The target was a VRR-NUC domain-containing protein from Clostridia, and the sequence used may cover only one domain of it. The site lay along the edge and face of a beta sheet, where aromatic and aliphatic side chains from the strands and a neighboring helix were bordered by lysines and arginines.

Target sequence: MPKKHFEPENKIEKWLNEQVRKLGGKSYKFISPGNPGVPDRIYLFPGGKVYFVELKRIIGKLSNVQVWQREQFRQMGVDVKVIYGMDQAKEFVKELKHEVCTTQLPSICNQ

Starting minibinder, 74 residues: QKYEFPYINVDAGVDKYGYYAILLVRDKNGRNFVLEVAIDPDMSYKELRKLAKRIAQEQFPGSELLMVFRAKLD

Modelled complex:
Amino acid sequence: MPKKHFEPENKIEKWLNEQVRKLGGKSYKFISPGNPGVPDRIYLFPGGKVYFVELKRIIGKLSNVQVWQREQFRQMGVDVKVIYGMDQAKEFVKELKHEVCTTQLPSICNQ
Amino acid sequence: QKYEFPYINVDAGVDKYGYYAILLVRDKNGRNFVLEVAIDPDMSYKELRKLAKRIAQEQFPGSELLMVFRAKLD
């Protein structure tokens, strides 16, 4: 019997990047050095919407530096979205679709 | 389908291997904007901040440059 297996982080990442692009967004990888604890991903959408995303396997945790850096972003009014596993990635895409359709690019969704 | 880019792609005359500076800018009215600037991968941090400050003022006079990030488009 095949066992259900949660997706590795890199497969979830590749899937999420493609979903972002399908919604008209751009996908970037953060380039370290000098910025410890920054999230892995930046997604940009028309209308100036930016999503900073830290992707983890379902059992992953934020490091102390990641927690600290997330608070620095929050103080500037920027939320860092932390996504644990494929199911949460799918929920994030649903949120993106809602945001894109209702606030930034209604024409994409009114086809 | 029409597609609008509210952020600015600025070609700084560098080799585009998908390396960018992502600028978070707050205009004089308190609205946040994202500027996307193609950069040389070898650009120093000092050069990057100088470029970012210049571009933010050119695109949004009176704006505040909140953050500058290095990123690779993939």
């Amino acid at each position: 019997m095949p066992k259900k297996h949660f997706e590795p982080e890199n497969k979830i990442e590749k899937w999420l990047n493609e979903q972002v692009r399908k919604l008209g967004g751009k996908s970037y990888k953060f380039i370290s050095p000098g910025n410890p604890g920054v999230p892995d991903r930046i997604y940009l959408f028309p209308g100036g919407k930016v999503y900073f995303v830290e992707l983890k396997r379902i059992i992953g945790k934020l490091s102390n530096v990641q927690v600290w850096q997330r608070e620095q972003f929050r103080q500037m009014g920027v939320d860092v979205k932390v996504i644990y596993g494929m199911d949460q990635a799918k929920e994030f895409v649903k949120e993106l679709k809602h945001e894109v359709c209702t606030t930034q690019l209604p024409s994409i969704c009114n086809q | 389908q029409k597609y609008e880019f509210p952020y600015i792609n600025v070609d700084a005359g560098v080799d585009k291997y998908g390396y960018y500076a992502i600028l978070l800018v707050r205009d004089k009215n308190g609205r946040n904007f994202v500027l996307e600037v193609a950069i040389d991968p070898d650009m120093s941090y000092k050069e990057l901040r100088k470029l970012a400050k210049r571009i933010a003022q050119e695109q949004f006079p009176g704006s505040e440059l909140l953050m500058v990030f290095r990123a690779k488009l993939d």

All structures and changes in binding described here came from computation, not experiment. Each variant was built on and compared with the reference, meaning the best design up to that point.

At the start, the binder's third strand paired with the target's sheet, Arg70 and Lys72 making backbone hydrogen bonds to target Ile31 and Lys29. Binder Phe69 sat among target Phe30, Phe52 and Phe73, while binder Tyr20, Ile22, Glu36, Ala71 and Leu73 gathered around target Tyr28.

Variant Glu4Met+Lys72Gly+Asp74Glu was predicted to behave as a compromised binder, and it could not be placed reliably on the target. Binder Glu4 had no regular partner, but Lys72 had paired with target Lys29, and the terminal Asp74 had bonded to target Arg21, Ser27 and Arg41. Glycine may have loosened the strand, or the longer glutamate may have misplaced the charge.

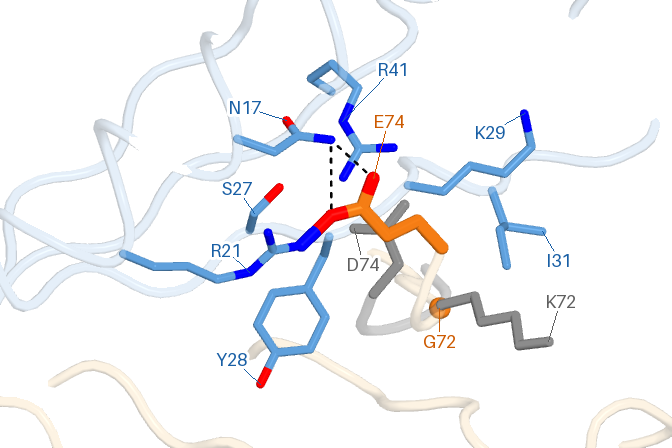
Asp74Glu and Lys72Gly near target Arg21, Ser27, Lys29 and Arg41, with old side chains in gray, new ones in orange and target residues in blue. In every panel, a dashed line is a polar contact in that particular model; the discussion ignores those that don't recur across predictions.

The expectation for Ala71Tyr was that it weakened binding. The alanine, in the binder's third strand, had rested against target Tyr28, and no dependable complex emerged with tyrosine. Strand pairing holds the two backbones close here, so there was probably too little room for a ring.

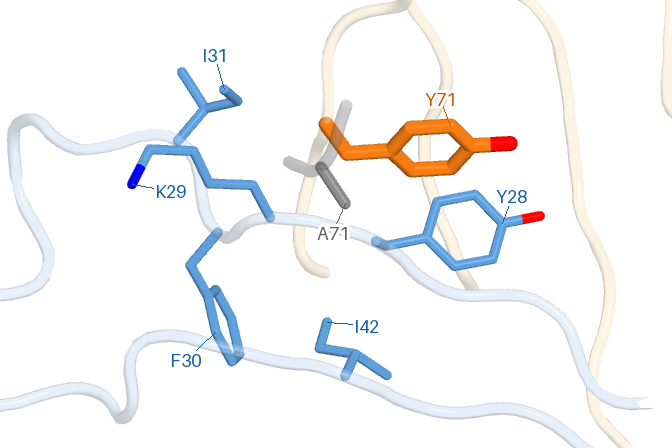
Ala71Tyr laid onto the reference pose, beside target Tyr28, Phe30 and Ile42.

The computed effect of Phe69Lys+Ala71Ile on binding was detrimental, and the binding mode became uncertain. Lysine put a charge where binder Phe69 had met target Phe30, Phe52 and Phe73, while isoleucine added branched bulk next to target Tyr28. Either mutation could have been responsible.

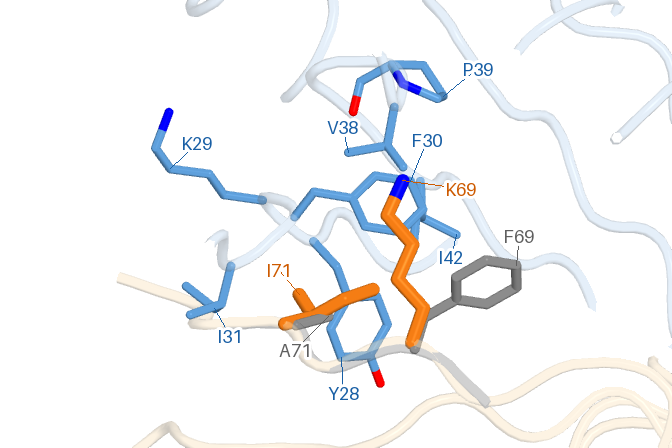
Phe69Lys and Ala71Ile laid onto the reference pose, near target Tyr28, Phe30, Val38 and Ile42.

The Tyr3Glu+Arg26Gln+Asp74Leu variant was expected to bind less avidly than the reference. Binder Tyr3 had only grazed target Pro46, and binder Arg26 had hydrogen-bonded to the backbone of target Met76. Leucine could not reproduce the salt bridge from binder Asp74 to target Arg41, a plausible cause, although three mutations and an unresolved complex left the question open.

--- Your task ---
Transcribe each entry above character for character, omitting pictures.

--- Result below ---
The target was a VRR-NUC domain-containing protein from Clostridia, and the sequence used may cover only one domain of it. The site lay along the edge and face of a beta sheet, where aromatic and aliphatic side chains from the strands and a neighboring helix were bordered by lysines and arginines.

Target sequence: MPKKHFEPENKIEKWLNEQVRKLGGKSYKFISPGNPGVPDRIYLFPGGKVYFVELKRIIGKLSNVQVWQREQFRQMGVDVKVIYGMDQAKEFVKELKHEVCTTQLPSICNQ

Starting minibinder, 74 residues: QKYEFPYINVDAGVDKYGYYAILLVRDKNGRNFVLEVAIDPDMSYKELRKLAKRIAQEQFPGSELLMVFRAKLD

Modelled complex:
Amino acid sequence: MPKKHFEPENKIEKWLNEQVRKLGGKSYKFISPGNPGVPDRIYLFPGGKVYFVELKRIIGKLSNVQVWQREQFRQMGVDVKVIYGMDQAKEFVKELKHEVCTTQLPSICNQ
Amino acid sequence: QKYEFPYINVDAGVDKYGYYAILLVRDKNGRNFVLEVAIDPDMSYKELRKLAKRIAQEQFPGSELLMVFRAKLD
């Protein structure tokens, strides 16, 4: 019997990047050095919407530096979205679709 | 389908291997904007901040440059 297996982080990442692009967004990888604890991903959408995303396997945790850096972003009014596993990635895409359709690019969704 | 880019792609005359500076800018009215600037991968941090400050003022006079990030488009 095949066992259900949660997706590795890199497969979830590749899937999420493609979903972002399908919604008209751009996908970037953060380039370290000098910025410890920054999230892995930046997604940009028309209308100036930016999503900073830290992707983890379902059992992953934020490091102390990641927690600290997330608070620095929050103080500037920027939320860092932390996504644990494929199911949460799918929920994030649903949120993106809602945001894109209702606030930034209604024409994409009114086809 | 029409597609609008509210952020600015600025070609700084560098080799585009998908390396960018992502600028978070707050205009004089308190609205946040994202500027996307193609950069040389070898650009120093000092050069990057100088470029970012210049571009933010050119695109949004009176704006505040909140953050500058290095990123690779993939």
């Amino acid at each position: 019997m095949p066992k259900k297996h949660f997706e590795p982080e890199n497969k979830i990442e590749k899937w999420l990047n493609e979903q972002v692009r399908k919604l008209g967004g751009k996908s970037y990888k953060f380039i370290s050095p000098g910025n410890p604890g920054v999230p892995d991903r930046i997604y940009l959408f028309p209308g100036g919407k930016v999503y900073f995303v830290e992707l983890k396997r379902i059992i992953g945790k934020l490091s102390n530096v990641q927690v600290w850096q997330r608070e620095q972003f929050r103080q500037m009014g920027v939320d860092v979205k932390v996504i644990y596993g494929m199911d949460q990635a799918k929920e994030f895409v649903k949120e993106l679709k809602h945001e894109v359709c209702t606030t930034q690019l209604p024409s994409i969704c009114n086809q | 389908q029409k597609y609008e880019f509210p952020y600015i792609n600025v070609d700084a005359g560098v080799d585009k291997y998908g390396y960018y500076a992502i600028l978070l800018v707050r205009d004089k009215n308190g609205r946040n904007f994202v500027l996307e600037v193609a950069i040389d991968p070898d650009m120093s941090y000092k050069e990057l901040r100088k470029l970012a400050k210049r571009i933010a003022q050119e695109q949004f006079p009176g704006s505040e440059l909140l953050m500058v990030f290095r990123a690779k488009l993939d």

All structures and changes in binding described here came from computation, not experiment. Each variant was built on and compared with the reference, meaning the best design up to that point.

At the start, the binder's third strand paired with the target's sheet, Arg70 and Lys72 making backbone hydrogen bonds to target Ile31 and Lys29. Binder Phe69 sat among target Phe30, Phe52 and Phe73, while binder Tyr20, Ile22, Glu36, Ala71 and Leu73 gathered around target Tyr28.

Variant Glu4Met+Lys72Gly+Asp74Glu was predicted to behave as a compromised binder, and it could not be placed reliably on the target. Binder Glu4 had no regular partner, but Lys72 had paired with target Lys29, and the terminal Asp74 had bonded to target Arg21, Ser27 and Arg41. Glycine may have loosened the strand, or the longer glutamate may have misplaced the charge.

Asp74Glu and Lys72Gly near target Arg21, Ser27, Lys29 and Arg41, with old side chains in gray, new ones in orange and target residues in blue. In every panel, a dashed line is a polar contact in that particular model; the discussion ignores those that don't recur across predictions.

The expectation for Ala71Tyr was that it weakened binding. The alanine, in the binder's third strand, had rested against target Tyr28, and no dependable complex emerged with tyrosine. Strand pairing holds the two backbones close here, so there was probably too little room for a ring.

Ala71Tyr laid onto the reference pose, beside target Tyr28, Phe30 and Ile42.

The computed effect of Phe69Lys+Ala71Ile on binding was detrimental, and the binding mode became uncertain. Lysine put a charge where binder Phe69 had met target Phe30, Phe52 and Phe73, while isoleucine added branched bulk next to target Tyr28. Either mutation could have been responsible.

Phe69Lys and Ala71Ile laid onto the reference pose, near target Tyr28, Phe30, Val38 and Ile42.

The Tyr3Glu+Arg26Gln+Asp74Leu variant was expected to bind less avidly than the reference. Binder Tyr3 had only grazed target Pro46, and binder Arg26 had hydrogen-bonded to the backbone of target Met76. Leucine could not reproduce the salt bridge from binder Asp74 to target Arg41, a plausible cause, although three mutations and an unresolved complex left the question open.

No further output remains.